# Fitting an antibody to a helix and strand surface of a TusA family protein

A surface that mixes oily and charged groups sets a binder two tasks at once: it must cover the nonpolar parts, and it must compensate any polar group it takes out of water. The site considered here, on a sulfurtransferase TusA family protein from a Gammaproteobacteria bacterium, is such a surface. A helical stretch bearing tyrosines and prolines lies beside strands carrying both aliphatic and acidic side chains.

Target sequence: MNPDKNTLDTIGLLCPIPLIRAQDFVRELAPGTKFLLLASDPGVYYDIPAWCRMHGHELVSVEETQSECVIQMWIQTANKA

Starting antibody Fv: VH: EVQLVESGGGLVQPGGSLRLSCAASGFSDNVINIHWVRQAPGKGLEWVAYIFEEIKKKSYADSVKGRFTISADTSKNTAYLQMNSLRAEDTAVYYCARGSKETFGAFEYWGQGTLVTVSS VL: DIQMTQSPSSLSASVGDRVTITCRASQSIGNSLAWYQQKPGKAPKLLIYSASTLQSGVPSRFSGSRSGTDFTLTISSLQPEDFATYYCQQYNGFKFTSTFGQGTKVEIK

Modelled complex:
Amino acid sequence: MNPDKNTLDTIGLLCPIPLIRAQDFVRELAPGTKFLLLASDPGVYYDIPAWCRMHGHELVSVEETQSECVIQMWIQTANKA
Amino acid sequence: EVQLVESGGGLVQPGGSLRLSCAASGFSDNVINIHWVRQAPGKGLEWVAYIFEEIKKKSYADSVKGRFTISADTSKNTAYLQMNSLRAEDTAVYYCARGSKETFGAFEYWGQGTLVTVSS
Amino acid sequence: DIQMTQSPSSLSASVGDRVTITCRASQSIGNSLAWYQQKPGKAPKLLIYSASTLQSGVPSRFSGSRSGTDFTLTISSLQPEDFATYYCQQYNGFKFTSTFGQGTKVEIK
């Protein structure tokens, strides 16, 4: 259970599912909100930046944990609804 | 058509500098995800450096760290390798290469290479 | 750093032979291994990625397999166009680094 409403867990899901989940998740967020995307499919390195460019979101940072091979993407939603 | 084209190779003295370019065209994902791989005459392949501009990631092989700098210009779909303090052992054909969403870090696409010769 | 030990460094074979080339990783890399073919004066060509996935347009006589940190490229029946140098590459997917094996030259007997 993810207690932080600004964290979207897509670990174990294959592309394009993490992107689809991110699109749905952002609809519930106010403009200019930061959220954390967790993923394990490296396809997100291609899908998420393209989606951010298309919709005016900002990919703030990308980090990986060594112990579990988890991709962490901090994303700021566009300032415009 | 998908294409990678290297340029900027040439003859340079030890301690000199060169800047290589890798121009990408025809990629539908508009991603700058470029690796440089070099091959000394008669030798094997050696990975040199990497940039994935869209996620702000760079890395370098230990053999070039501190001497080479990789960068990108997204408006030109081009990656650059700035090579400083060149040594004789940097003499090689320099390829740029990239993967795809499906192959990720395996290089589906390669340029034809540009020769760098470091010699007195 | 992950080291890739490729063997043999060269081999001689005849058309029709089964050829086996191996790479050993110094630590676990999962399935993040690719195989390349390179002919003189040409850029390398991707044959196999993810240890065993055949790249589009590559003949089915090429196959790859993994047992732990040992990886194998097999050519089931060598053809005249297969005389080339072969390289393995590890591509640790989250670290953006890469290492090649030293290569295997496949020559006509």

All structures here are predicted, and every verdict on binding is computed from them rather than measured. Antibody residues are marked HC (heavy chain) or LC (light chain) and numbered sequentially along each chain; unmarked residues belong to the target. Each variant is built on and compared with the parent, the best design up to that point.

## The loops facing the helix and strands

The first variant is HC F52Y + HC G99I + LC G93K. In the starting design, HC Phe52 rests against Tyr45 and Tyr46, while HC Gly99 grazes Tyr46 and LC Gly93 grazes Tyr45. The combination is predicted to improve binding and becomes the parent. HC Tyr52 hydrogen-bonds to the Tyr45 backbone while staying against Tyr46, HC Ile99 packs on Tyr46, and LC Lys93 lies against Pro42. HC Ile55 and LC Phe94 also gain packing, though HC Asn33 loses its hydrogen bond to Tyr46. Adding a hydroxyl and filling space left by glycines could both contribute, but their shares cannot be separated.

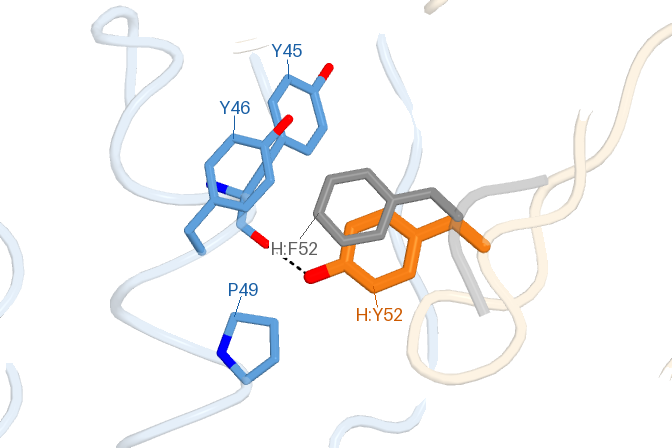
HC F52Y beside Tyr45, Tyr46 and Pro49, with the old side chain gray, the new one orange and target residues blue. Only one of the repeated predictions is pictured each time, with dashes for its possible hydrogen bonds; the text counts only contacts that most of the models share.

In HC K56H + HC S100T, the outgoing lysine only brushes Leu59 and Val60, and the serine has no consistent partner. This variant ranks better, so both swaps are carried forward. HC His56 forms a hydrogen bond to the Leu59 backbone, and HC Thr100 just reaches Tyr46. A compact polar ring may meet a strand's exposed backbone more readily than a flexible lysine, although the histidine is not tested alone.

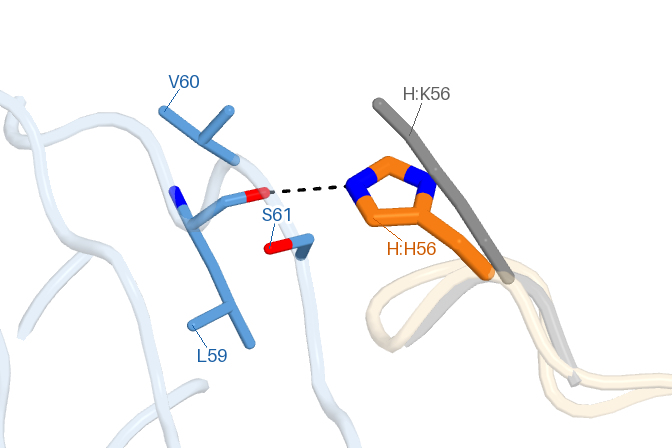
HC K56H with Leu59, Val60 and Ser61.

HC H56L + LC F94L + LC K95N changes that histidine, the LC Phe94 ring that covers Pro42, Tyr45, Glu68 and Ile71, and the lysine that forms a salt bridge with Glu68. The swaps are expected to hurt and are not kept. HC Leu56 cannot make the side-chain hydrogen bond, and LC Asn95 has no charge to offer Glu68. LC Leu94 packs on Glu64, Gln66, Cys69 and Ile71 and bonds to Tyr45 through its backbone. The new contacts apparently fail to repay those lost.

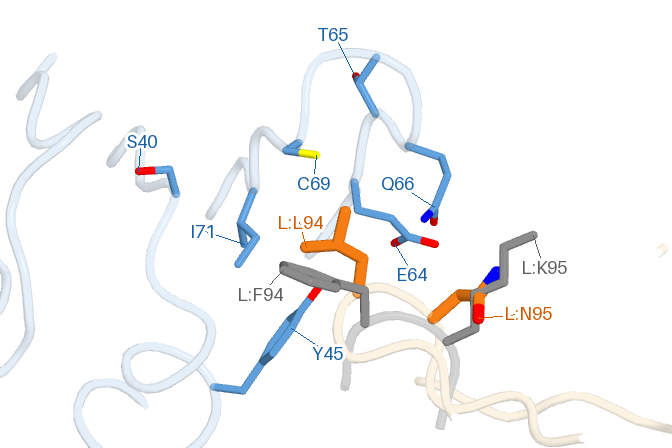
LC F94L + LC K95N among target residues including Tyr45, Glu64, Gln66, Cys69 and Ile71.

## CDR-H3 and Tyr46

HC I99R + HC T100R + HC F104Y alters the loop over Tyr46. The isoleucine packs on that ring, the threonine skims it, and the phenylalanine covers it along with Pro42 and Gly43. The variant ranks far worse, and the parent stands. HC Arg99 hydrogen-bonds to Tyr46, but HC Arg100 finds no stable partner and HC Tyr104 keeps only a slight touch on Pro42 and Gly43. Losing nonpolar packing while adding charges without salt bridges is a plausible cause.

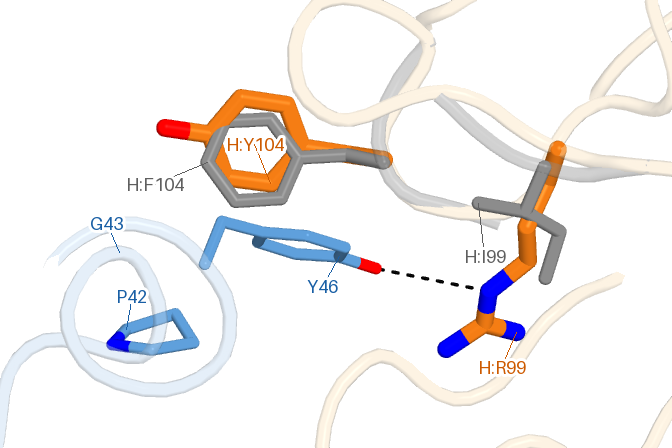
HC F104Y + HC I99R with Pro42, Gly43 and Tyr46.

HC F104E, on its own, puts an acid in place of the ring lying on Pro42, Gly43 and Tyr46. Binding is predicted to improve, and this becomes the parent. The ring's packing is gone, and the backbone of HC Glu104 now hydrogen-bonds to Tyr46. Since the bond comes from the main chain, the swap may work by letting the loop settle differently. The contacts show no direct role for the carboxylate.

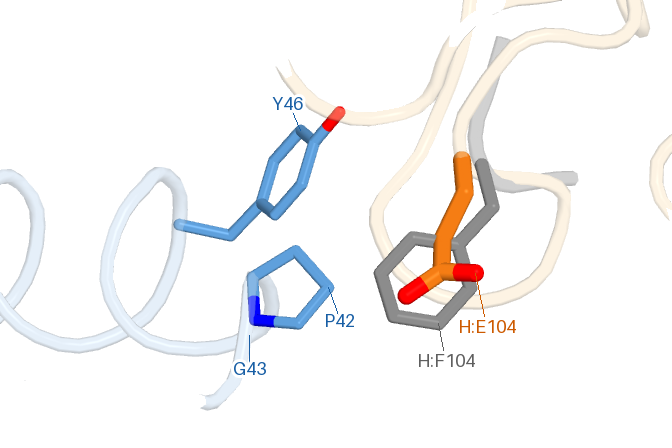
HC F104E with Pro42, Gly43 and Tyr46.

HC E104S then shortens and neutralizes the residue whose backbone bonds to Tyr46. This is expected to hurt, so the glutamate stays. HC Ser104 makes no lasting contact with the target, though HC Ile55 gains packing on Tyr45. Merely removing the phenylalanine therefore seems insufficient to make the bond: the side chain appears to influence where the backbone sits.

━━━

• About this exercise
Reply with the lines from the first line of the entries through the line that contains "A surface that", repeated exactly with both ends kept, and with nothing else.

• Response
# Fitting an antibody to a helix and strand surface of a TusA family protein

A surface that mixes oily and charged groups sets a binder two tasks at once: it must cover the nonpolar parts, and it must compensate any polar group it takes out of water. The site considered here, on a sulfurtransferase TusA family protein from a Gammaproteobacteria bacterium, is such a surface. A helical stretch bearing tyrosines and prolines lies beside strands carrying both aliphatic and acidic side chains.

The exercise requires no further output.